At times, perhaps my eloquent painting or my obvious value isn’t so eloquent and obvious to other people. When you’re in the trenches with something, you are carrying with you tons of institutional knowledge. You imply meaning out of words.
This happened with a great client this week. During a messaging exercise, we were writing “at scale” to convey a point. We all knew what that meant because we knew the company. In a moment of self-reflection, however, we realized that someone new could interpret it in multiple ways. Leaving something up for interpretation is a killer.

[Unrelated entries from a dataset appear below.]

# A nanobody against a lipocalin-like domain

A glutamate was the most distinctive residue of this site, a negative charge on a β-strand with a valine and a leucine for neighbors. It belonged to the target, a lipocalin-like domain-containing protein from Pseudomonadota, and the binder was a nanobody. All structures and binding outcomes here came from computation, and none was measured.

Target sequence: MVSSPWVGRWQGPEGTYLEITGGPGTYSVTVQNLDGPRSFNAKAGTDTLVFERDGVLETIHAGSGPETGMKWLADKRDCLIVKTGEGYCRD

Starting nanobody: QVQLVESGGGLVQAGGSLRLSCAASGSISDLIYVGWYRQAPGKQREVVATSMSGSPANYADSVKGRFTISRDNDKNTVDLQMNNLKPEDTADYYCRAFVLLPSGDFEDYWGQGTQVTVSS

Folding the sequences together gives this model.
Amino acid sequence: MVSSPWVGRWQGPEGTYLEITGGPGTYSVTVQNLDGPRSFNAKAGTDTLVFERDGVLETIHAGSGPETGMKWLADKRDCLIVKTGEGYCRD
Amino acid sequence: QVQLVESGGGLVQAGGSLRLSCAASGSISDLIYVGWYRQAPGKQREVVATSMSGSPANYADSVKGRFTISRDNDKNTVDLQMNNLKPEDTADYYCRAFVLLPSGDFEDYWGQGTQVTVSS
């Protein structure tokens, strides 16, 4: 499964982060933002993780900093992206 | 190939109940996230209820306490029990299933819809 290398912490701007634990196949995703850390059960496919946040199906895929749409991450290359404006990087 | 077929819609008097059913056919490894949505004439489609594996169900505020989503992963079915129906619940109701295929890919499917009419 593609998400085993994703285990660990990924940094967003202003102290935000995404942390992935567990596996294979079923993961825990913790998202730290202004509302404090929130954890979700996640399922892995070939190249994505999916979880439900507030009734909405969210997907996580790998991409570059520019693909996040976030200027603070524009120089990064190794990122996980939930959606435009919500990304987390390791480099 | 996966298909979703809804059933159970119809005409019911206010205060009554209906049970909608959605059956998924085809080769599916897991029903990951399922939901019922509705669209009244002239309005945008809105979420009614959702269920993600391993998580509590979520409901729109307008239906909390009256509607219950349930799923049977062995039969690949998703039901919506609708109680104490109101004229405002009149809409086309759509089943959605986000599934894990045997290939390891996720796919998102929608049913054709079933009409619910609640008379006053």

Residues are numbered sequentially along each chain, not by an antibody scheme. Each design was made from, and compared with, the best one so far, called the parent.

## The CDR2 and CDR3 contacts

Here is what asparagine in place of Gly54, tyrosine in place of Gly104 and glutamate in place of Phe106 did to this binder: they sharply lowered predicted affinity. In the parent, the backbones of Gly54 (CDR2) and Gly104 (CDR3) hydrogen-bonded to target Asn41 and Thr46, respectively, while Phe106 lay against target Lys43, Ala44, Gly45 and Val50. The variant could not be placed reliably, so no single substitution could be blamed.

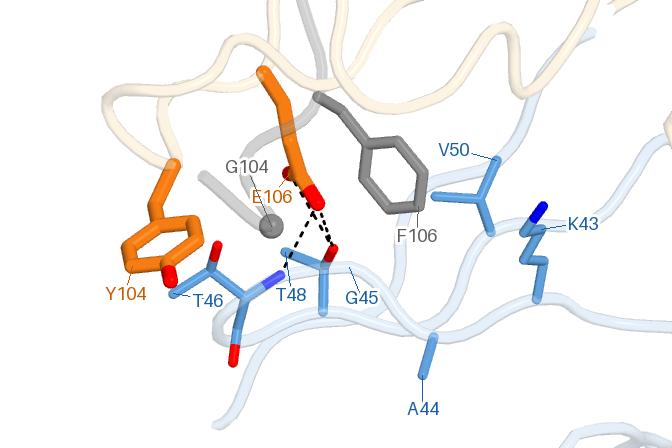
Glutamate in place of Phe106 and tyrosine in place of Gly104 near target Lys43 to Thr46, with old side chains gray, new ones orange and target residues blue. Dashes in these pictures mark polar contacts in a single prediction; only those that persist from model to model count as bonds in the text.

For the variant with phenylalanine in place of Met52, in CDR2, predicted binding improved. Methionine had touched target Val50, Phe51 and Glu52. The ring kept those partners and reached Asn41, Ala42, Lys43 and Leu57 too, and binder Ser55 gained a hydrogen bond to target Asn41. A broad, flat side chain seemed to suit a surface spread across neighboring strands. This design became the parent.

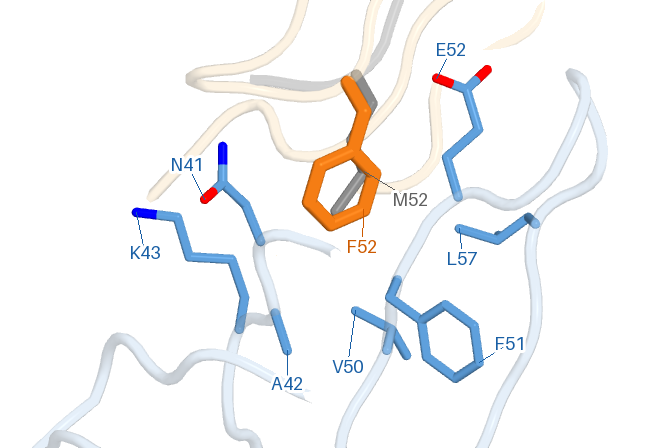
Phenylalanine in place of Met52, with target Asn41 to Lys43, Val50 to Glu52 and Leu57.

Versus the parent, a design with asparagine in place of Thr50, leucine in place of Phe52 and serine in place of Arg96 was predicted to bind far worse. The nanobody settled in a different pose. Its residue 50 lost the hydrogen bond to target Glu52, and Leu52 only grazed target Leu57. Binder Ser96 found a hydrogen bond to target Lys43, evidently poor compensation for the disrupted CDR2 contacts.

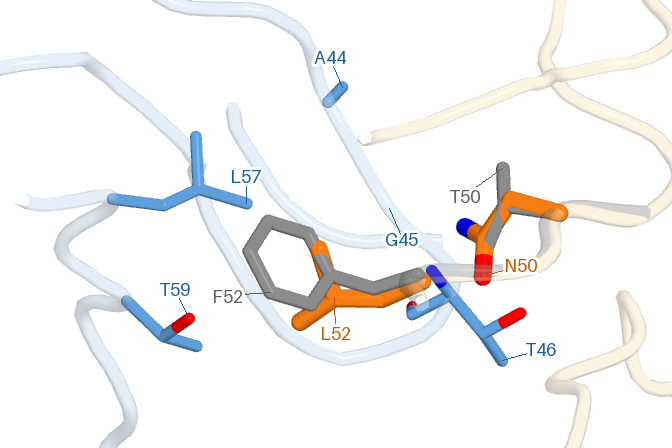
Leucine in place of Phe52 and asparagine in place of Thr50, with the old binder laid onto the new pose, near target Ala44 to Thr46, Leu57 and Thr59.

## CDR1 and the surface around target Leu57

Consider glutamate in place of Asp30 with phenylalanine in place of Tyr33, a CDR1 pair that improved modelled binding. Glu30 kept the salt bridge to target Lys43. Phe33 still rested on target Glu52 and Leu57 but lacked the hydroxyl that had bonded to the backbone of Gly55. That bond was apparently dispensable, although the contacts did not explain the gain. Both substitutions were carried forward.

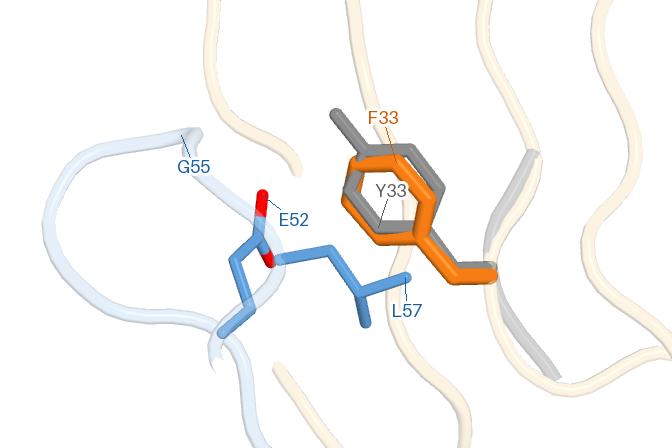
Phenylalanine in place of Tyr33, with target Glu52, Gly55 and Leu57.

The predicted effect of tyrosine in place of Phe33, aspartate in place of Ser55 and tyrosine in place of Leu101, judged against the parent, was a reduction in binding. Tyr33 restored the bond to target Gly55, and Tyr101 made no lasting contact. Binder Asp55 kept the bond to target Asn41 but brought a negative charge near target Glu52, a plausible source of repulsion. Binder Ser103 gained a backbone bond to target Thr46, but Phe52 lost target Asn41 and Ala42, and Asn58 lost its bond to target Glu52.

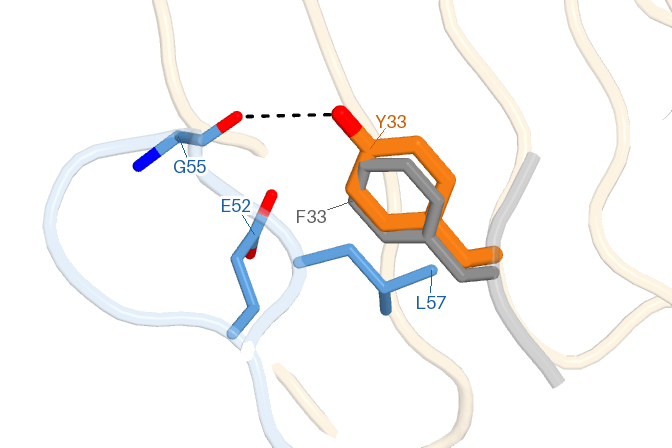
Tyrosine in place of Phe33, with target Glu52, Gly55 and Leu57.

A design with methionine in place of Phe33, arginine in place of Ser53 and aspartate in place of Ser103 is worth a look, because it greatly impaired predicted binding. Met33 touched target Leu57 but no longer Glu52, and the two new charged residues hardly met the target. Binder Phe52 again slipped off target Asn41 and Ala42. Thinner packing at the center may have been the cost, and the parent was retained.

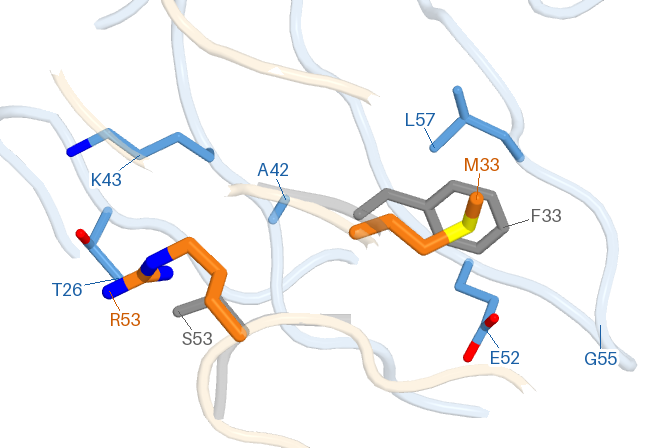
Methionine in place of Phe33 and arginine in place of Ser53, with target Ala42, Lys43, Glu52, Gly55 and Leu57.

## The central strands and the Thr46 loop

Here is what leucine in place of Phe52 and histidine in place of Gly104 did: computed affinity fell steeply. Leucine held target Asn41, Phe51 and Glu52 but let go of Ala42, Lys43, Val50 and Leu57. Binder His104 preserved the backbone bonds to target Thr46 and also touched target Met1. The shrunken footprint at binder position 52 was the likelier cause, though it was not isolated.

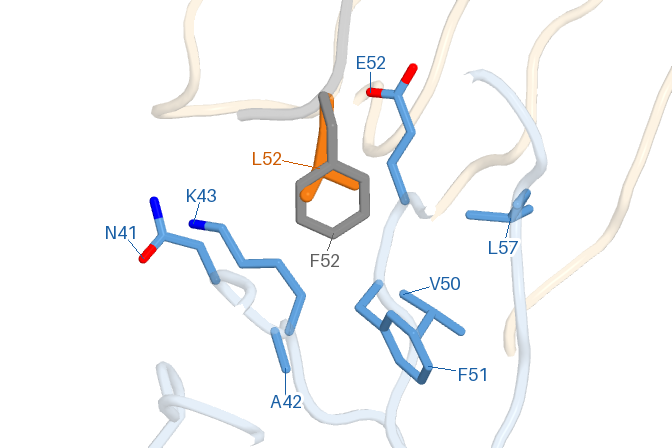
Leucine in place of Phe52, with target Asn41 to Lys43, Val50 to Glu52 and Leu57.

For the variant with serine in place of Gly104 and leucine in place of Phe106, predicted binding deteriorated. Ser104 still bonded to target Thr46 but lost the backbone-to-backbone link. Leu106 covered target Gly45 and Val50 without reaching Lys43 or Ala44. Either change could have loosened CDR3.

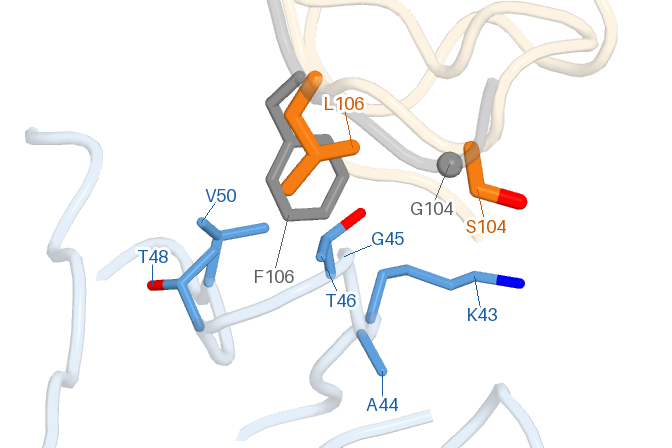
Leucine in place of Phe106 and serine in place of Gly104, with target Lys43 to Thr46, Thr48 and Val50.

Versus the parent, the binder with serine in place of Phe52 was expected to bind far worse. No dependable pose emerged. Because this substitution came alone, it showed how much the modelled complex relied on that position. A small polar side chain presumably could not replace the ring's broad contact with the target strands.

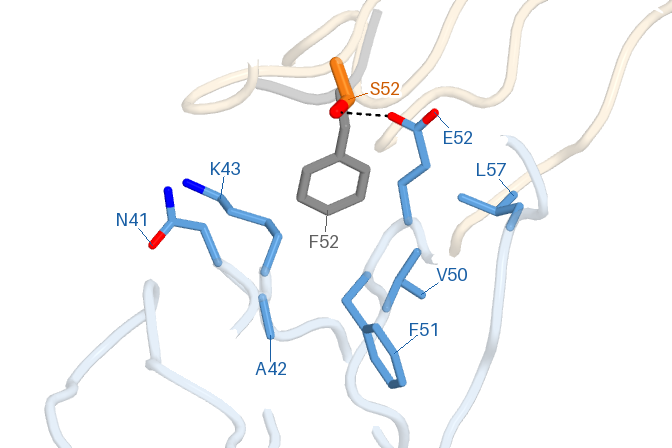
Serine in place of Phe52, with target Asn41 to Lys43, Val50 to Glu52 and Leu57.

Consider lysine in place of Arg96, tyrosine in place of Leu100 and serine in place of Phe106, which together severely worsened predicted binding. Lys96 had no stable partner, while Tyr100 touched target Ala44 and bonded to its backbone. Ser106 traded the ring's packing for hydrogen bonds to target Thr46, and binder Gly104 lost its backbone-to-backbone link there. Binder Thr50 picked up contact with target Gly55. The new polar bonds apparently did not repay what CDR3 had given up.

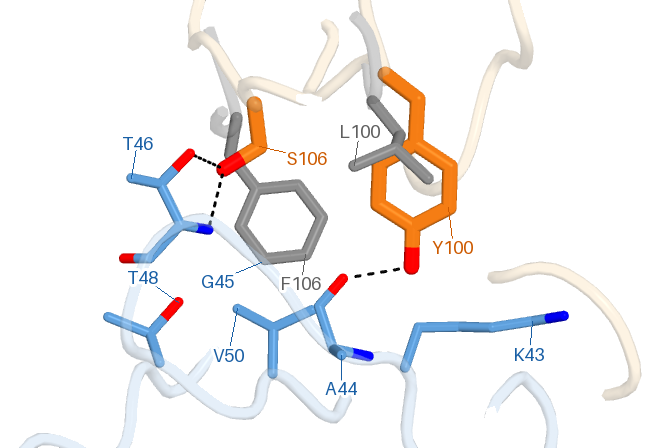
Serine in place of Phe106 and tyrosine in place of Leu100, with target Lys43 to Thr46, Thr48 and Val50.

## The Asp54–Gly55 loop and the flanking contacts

This is why I am trying to no longer get mad at the other end of my pitch. I take every at bat as an opportunity to improve. Of course, there will always be times that someone understands 100% of what you’re saying and it just isn’t a fit. But more often than not it is because I am talking to them in my words, not theirs. The Golden Rule used to be: Treat others as you want to be treated. The Platinum Rule evolved to be: Treat others the way they want to be treated.
If I fail to reach you, that is my problem, not yours.
So, moving forward, I may still get mad — but at myself. And I will use it as fuel to sharpen my pitch, clarify my value proposition and deliver a story so compelling there will be really no excuse not to accept.
If I do that, then I will already be winning.